Data extract:
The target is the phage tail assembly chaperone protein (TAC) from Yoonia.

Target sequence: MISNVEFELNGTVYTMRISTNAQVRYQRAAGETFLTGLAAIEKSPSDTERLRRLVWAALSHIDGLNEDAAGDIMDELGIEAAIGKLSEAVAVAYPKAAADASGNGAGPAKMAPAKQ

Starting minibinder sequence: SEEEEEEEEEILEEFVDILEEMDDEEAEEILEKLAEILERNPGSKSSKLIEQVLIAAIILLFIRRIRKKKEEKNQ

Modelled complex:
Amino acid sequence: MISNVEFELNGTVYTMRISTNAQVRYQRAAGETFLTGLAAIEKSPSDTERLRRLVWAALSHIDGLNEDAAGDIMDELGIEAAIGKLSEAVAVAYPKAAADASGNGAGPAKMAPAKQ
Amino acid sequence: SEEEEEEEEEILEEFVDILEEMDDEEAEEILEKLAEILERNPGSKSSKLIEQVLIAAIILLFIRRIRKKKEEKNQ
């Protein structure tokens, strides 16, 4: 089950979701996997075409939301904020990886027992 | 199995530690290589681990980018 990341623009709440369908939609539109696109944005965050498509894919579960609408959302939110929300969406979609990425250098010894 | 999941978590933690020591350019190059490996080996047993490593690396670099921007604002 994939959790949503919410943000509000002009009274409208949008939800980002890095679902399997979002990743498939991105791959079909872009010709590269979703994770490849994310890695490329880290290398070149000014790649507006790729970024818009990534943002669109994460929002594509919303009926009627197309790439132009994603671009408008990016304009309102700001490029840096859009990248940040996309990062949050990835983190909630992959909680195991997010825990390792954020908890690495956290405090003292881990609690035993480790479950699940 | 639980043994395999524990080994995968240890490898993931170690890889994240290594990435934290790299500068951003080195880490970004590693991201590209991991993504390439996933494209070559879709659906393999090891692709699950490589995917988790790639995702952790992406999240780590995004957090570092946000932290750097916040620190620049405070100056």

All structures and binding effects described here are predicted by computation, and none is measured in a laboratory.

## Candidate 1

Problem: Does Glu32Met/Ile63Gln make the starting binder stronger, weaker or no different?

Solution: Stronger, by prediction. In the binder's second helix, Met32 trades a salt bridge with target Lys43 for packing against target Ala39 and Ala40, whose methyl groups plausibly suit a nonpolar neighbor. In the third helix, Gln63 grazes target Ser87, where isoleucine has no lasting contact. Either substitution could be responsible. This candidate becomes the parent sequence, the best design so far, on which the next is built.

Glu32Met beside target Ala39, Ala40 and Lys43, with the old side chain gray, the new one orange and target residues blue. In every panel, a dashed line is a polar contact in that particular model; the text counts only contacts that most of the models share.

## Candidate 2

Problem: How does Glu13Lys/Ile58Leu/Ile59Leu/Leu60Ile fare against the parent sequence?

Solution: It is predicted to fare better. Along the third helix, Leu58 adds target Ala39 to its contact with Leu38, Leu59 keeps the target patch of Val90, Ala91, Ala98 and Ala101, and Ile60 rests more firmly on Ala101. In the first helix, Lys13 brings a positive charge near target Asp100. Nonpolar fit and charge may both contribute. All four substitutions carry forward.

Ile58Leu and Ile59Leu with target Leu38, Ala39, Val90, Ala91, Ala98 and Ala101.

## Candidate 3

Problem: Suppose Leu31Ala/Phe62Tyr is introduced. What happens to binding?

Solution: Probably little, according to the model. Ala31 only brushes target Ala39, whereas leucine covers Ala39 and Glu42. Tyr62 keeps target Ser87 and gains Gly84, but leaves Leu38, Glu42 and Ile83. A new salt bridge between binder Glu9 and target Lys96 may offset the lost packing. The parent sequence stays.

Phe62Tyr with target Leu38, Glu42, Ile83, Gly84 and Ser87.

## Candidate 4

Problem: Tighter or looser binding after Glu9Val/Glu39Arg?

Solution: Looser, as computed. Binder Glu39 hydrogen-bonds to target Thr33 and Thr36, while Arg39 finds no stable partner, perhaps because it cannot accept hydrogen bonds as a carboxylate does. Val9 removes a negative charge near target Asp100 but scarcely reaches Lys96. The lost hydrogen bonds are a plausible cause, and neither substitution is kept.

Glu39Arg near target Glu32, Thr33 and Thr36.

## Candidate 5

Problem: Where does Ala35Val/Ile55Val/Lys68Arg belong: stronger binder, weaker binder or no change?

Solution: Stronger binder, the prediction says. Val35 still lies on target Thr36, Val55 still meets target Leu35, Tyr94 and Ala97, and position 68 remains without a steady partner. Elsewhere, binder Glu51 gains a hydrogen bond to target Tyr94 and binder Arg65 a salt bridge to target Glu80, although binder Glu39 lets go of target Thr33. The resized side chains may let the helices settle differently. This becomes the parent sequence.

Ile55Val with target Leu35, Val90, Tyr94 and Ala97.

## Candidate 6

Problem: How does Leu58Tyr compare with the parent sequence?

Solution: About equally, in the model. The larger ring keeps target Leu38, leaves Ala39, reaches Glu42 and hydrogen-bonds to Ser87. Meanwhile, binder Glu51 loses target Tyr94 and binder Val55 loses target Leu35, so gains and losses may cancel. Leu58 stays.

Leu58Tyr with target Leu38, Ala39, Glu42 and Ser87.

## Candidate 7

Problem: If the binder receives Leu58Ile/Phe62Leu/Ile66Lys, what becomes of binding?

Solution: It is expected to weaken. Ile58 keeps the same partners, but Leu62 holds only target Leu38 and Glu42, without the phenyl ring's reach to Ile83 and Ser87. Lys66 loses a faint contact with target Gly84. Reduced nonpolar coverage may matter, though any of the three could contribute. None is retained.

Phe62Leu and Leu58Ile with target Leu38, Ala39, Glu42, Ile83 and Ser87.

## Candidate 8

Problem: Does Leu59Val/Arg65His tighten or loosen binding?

Task description: Each line from the one containing "Problem: How does Leu58Tyr" down to the last line of the material above is to be transcribed exactly, with nothing else included.

Result below:
Problem: How does Leu58Tyr compare with the parent sequence?

Solution: About equally, in the model. The larger ring keeps target Leu38, leaves Ala39, reaches Glu42 and hydrogen-bonds to Ser87. Meanwhile, binder Glu51 loses target Tyr94 and binder Val55 loses target Leu35, so gains and losses may cancel. Leu58 stays.

Leu58Tyr with target Leu38, Ala39, Glu42 and Ser87.

## Candidate 7

Problem: If the binder receives Leu58Ile/Phe62Leu/Ile66Lys, what becomes of binding?

Solution: It is expected to weaken. Ile58 keeps the same partners, but Leu62 holds only target Leu38 and Glu42, without the phenyl ring's reach to Ile83 and Ser87. Lys66 loses a faint contact with target Gly84. Reduced nonpolar coverage may matter, though any of the three could contribute. None is retained.

Phe62Leu and Leu58Ile with target Leu38, Ala39, Glu42, Ile83 and Ser87.

## Candidate 8

Problem: Does Leu59Val/Arg65His tighten or loosen binding?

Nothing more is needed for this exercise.